-------- Records --------
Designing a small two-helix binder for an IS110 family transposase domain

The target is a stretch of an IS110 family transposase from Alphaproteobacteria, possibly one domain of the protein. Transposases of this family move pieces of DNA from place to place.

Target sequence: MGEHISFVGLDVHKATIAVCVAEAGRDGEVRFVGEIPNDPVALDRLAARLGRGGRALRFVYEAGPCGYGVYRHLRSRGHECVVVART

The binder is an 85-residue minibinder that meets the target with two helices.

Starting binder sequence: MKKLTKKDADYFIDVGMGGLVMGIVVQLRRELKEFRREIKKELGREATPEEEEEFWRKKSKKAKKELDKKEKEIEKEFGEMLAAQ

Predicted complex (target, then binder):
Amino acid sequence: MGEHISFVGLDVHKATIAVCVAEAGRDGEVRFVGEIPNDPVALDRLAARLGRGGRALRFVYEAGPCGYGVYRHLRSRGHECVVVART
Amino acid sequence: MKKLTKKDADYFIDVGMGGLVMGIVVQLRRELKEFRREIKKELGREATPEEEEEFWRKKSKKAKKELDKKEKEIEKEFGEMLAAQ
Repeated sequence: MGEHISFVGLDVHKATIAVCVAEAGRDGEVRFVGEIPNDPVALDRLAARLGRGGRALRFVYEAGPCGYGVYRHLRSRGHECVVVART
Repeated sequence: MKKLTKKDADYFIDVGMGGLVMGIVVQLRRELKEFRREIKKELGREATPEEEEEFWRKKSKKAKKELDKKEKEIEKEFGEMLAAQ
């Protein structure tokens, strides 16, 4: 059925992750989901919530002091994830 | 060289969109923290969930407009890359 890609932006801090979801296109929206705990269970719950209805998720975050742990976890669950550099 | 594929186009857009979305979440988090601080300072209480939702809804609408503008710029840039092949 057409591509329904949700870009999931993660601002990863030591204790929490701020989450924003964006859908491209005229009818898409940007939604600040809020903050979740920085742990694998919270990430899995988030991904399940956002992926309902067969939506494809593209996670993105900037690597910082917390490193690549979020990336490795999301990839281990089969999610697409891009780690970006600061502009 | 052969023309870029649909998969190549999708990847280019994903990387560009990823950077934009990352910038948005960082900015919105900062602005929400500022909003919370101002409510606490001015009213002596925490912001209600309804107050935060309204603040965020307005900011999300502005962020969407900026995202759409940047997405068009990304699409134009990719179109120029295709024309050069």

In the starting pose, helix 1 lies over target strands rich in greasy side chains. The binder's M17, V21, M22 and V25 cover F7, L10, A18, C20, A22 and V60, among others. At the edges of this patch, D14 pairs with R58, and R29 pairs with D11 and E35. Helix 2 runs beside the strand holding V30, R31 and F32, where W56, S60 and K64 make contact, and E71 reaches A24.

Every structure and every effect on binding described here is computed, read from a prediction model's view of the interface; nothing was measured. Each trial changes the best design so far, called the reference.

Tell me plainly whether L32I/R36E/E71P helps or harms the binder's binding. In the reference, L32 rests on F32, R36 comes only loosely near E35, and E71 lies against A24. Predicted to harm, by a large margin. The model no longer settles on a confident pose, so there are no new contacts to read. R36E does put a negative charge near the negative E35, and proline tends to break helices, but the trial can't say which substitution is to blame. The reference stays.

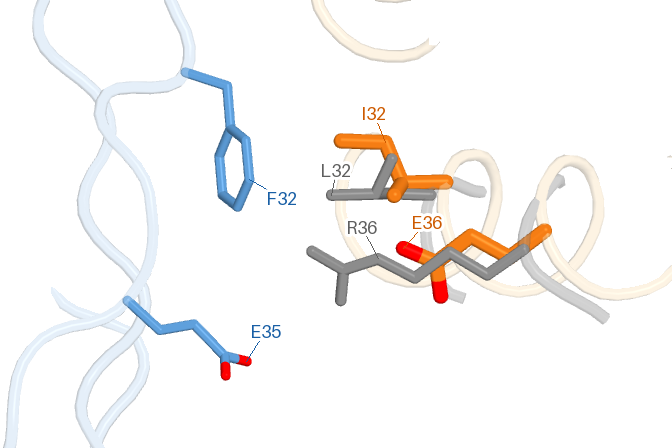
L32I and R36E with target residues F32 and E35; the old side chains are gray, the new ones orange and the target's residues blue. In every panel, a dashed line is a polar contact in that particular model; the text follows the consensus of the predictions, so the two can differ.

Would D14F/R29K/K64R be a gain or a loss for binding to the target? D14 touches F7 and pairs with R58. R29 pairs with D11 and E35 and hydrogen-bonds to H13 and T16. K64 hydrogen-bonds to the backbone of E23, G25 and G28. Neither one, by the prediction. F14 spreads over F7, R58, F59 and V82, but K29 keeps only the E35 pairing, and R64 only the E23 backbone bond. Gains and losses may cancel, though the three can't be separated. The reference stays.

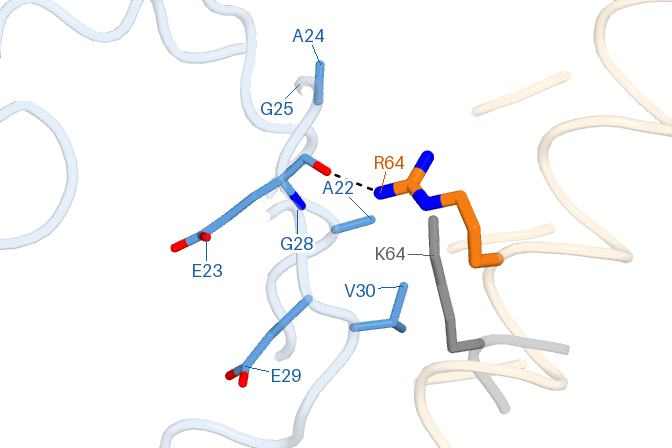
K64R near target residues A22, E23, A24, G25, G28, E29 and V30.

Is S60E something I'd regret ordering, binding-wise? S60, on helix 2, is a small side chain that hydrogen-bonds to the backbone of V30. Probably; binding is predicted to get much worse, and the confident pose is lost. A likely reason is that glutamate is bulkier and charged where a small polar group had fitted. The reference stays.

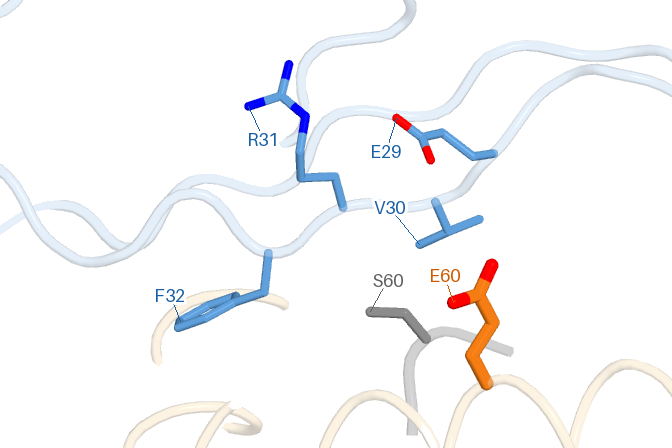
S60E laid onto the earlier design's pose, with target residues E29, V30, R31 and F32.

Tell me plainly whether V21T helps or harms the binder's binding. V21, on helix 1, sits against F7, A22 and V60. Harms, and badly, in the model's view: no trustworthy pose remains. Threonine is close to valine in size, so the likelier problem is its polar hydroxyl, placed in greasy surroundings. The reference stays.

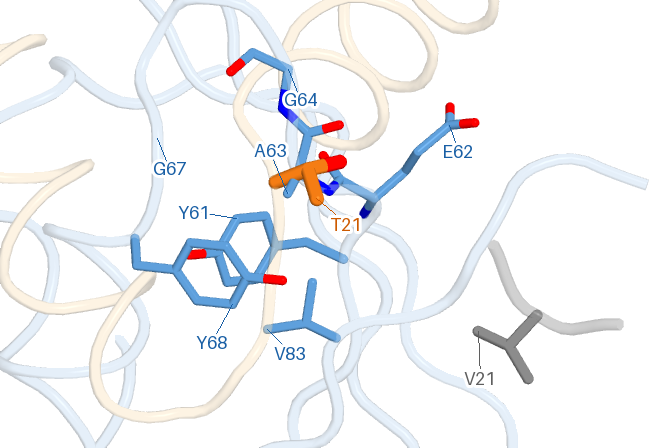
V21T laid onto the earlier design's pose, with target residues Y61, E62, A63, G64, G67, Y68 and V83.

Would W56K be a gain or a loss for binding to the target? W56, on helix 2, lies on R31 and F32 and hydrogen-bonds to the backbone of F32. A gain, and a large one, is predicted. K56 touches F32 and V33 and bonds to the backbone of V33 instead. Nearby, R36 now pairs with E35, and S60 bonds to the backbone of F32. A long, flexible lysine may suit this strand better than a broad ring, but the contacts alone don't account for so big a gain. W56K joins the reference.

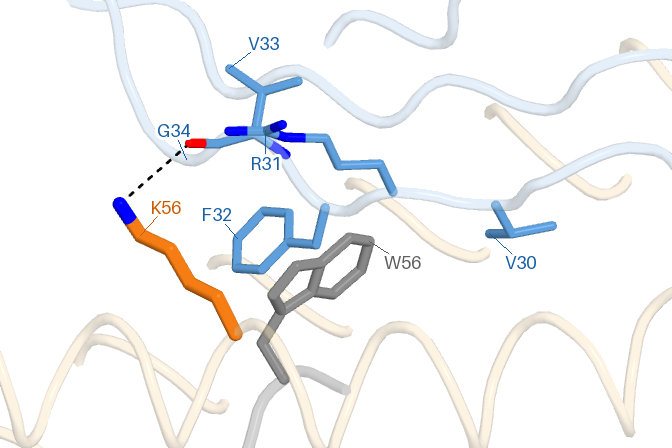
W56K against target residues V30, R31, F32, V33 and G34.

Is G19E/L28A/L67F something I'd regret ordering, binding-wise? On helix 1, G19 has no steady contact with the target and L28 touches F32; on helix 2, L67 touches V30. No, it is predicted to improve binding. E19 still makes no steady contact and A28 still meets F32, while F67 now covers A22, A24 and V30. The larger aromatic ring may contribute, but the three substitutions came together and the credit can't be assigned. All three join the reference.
--------
§ Description of the task: When the string "from" appears in a line of the records above, that line is to be copied.

§ Answer to the problem:
The target is a stretch of an IS110 family transposase from Alphaproteobacteria, possibly one domain of the protein. Transposases of this family move pieces of DNA from place to place.
Every structure and every effect on binding described here is computed, read from a prediction model's view of the interface; nothing was measured. Each trial changes the best design so far, called the reference.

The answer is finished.